We will see below that the confidence intervals around receipts as a share of GDP using the no-GDP-error approach are larger than those which take account of uncertainty in nominal GDP, reflecting the strongly positive relationship observed between forecast errors for nominal GDP and for receipts.
To understand this point, consider the (extreme) scenario in which there are large errors in the forecasts for the levels of both receipts and GDP, but these errors are perfectly correlated so there is no error in the forecasts for the receipts-to-GDP ratio. In this case, there would be no confidence interval around the forecast ratio of receipts to GDP, which would clearly not be representative of the confidence intervals around the level of receipts. To generalise the point, small variances in the forecast e
rrors of the receipts-to-GDP ratio can correspond to large forecast errors in the level of receipts when there are also large nominal GDP forecast errors. With the no-GDP-error approach (which does not allow for any error in the GDP forecast in the denominator of the receipts to GDP ratio), the error in the ratio is driven entirely by errors in forecasts for receipts, regardless of their causes (including GDP forecasting errors).
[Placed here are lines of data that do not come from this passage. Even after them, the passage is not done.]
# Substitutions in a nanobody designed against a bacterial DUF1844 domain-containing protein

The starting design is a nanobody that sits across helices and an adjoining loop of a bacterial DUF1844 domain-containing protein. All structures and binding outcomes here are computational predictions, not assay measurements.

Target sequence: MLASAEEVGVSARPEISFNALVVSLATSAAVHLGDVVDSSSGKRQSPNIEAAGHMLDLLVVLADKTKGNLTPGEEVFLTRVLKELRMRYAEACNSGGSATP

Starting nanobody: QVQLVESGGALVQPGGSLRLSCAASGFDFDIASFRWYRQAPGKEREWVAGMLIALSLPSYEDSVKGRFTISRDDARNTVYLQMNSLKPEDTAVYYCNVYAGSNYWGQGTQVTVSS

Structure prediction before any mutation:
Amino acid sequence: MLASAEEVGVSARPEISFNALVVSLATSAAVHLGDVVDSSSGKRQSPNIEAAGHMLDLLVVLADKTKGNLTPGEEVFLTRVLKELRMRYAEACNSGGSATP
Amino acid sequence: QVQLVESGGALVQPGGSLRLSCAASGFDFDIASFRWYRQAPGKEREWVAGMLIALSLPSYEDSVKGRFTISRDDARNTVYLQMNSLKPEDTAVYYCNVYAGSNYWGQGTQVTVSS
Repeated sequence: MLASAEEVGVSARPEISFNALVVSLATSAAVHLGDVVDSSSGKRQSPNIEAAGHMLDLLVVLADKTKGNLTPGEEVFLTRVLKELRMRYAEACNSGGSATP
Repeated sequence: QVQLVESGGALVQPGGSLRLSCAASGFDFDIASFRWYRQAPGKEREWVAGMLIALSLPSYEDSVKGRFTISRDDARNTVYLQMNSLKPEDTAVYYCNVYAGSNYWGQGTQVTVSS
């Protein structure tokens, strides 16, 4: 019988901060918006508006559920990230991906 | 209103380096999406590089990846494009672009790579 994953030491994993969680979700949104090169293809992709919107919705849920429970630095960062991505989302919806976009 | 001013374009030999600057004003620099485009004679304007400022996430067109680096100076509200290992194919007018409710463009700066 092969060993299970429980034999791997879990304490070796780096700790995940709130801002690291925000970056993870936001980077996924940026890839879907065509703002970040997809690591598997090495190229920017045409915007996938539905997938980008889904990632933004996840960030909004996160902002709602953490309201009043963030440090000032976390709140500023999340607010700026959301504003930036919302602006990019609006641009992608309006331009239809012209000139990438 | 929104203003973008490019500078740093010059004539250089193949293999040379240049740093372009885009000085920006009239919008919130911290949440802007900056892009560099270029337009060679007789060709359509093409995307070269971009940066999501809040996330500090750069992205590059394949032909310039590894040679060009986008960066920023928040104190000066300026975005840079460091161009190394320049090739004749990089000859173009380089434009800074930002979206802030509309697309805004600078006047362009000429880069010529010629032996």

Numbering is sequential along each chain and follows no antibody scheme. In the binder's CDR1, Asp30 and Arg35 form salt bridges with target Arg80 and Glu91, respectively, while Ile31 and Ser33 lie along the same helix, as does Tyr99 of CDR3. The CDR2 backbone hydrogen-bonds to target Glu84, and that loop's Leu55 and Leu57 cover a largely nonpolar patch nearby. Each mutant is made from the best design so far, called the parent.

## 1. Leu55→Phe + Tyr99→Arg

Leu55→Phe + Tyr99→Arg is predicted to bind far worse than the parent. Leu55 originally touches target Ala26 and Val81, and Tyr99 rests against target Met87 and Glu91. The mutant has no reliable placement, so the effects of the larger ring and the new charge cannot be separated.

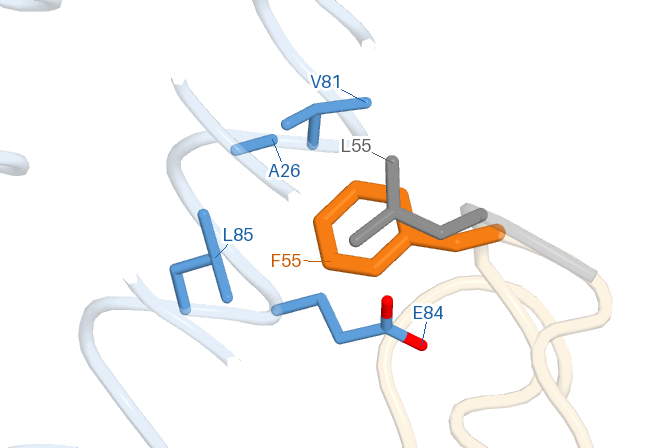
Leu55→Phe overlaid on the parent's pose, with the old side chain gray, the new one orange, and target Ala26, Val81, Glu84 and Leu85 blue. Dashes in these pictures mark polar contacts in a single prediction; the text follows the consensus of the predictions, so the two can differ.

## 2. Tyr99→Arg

By contrast, the confidence intervals around payments as a share of GDP using the no-GDP-error approach are smaller than those which take account of uncertainty in nominal GDP, reflecting the negative relationship observed between forecast errors for nominal GDP and for payments.
The assumptions that the forecast errors are normally distributed with mean zero may not be exact, though it or similar assumptions are often made in generating confidence intervals (see Tables 1 and 2). Table A1 (in Appendix A) presents some summary statistics which shed light on the extent to which the assumptions are satisfied for the sample of historical forecast errors used in the calculations below (see below for information on how variables have been constructed and other details about the data).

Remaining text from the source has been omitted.